Gorsuch: I’m asking about the logic of your argument. I think you just said states can regulate even in the absence of medical consensus in this fashion. Is that right?

Stevenson: Where there are no words involved and no First Amendment issue raised, and —

Gorsuch: No … we’re talking about speech and we’re talking about … talk therapy. That’s what I want to get at. And I think you’re saying that if there’s medical consensus, a state surely could pass mirror image laws. And I think you’re saying, but I want to make sure, that even in cases where there’s medical uncertainty, a state could so regulate?

Stevenson: You could reach a holding in this case that said, ‘Yes, treatment is treatment, and … it doesn’t matter whether it’s … consistent with the standard of care or not.’ We would urge you to reach a narrower holding in this case —

Gorsuch: I understand that, but I’m asking you to answer my question. … [T]his court has many times said when there’s medical uncertainty, we defer to state judgements. And I think you’re saying, that ‘yes.’ I think the logic of your position has to be ‘yes.’ …

Stevenson’s unsuccessful attempt to adequately address Gorsuch’s questions prompted Barrett to interject and press the state solicitor general on the point of “medical uncertainty.” The junior justice highlighted potential “competing” views within the medical community about the safety and efficacy of conversion talk therapy and so-called “gender affirming care.”

“Can a state pick a side? … I want to be very clear. It’s not that the medical community says, ‘We just don’t know.’ It’s that there are competing strands, and some states like, say, Tennessee, which was the state at issue in Skrmetti, pick one side. Colorado picks another side.” Barrett said. “Your position is that rational basis applies?”

Stevenson appeared to try to wiggle out of the question. She argued that Colorado’s position is that “the standard of care is important” but was cut off by Barrett, who asked that she answer the question.

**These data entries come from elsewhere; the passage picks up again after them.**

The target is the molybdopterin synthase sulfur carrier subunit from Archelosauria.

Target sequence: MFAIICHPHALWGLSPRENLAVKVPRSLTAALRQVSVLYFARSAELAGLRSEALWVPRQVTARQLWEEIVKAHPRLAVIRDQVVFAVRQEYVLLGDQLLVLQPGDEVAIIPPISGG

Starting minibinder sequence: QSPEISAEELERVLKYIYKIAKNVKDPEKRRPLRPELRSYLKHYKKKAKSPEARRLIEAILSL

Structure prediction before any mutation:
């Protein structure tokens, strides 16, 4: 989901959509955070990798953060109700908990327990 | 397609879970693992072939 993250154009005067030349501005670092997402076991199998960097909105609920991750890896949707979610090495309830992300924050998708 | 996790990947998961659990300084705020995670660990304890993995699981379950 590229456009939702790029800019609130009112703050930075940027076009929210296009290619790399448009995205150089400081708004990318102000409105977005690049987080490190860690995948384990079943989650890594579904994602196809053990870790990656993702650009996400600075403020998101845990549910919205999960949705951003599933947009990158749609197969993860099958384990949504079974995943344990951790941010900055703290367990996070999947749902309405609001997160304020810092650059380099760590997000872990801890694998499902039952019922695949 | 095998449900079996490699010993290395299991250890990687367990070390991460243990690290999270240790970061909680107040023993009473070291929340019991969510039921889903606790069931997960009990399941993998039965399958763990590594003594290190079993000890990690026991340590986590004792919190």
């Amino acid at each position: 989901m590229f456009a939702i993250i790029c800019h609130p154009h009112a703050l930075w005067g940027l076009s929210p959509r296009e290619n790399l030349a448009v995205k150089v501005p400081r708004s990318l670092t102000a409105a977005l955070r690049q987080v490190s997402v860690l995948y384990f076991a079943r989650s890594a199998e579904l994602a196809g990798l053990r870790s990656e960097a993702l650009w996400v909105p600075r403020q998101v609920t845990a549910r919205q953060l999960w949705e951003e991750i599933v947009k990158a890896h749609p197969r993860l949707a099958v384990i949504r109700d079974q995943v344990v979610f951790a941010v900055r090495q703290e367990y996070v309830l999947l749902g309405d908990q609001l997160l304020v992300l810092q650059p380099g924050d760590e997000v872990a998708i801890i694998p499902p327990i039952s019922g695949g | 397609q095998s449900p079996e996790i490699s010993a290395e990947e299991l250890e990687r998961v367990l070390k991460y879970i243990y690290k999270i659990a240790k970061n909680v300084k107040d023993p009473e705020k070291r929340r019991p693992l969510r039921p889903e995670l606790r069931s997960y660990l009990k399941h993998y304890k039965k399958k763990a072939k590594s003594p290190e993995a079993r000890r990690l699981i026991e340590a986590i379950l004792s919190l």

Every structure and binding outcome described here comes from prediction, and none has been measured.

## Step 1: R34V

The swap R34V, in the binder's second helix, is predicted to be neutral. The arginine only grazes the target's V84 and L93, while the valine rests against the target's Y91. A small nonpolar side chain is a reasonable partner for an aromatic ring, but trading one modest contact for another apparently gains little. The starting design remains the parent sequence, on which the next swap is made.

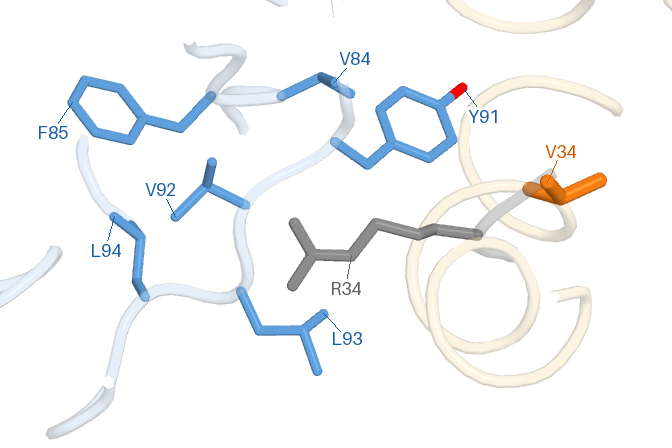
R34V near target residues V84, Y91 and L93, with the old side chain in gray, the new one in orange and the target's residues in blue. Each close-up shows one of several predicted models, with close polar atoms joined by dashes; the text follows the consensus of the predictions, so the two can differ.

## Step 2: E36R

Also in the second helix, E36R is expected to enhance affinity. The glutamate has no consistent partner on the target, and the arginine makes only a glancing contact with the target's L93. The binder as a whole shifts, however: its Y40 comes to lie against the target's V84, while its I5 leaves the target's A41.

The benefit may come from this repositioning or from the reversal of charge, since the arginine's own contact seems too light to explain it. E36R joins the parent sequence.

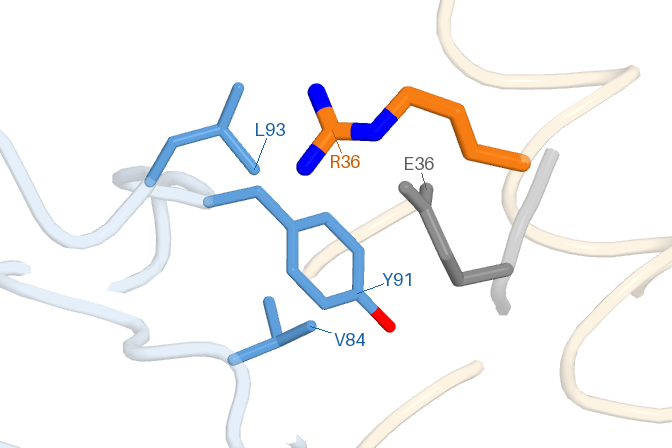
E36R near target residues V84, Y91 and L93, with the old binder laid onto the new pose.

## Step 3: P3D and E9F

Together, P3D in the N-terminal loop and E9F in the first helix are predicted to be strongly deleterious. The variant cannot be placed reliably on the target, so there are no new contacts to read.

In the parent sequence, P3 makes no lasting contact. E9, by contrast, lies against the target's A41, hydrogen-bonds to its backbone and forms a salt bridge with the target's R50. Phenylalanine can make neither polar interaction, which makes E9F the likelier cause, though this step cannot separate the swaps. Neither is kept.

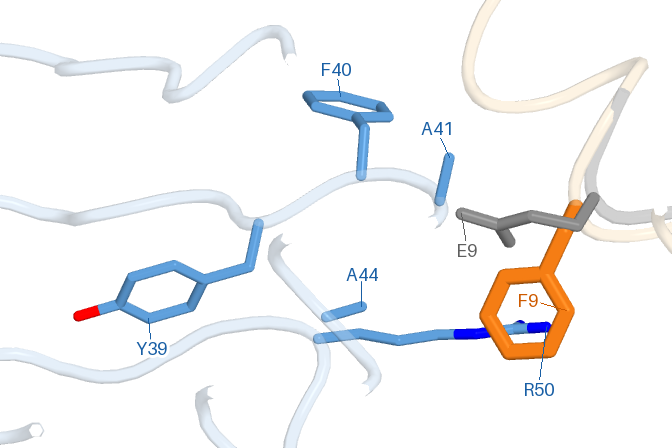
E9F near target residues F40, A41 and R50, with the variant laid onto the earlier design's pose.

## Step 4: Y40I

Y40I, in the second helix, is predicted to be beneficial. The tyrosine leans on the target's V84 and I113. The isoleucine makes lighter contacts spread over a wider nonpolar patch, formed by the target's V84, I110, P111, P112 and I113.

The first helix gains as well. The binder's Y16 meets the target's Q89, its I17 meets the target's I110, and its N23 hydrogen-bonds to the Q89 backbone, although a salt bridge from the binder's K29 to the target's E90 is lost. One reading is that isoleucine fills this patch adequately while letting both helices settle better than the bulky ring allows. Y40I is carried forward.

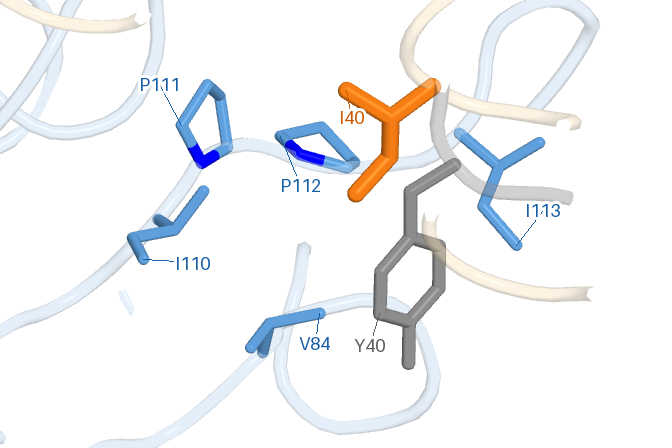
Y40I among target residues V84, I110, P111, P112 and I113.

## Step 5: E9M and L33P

“No, our view is that would not be the right rule here,” Stevenson said. “One, because that’s not consistent with the history and tradition identified in [NIFLA v. Becerra], and two, because the reason why that history is important and the reason why the standard of care is important is because it’s a confirmation that the state is not actually trying to shut down viewpoints … “

Seemingly befuddled by Stevenson’s confusing response, Barrett further probed the state solicitor general about why she doesn’t believe the “standard of care” question “isn’t relevant there,” seemingly referring to her previous hypothetical about states “picking sides” amid competing medical opinions.

“Wouldn’t that be a situation in which Colorado is essentially … looking at expert evidence and saying that, ‘We think this is what’s appropriate. That we shouldn’t have this kind of talk therapy.’ And Tennessee is choosing a different one as a matter of its state law, or am I not understanding that correctly?” Barrett asked.

Stevenson replied, “What I’m saying is, where there is a First Amendment issue raised and the state can show we’re regulating a treatment and we’re regulating consistent with the standard of care, there is a confirmation, a security, that the court can have that there is no other motive going on to suppress viewpoints or expression.”

“So, Colorado’s law would trigger rational basis, but Tennessee’s hypothetical law would be strict scrutiny?” Barrett asked, homing in on Colorado’s apparent double standard in which prospective laws barring therapists from affirming minors’ pro-gay/trans thoughts would be subject to a more heightened form of review by courts than laws like Colorado’s.

“If it were against the standards of care,” Stevenson responded.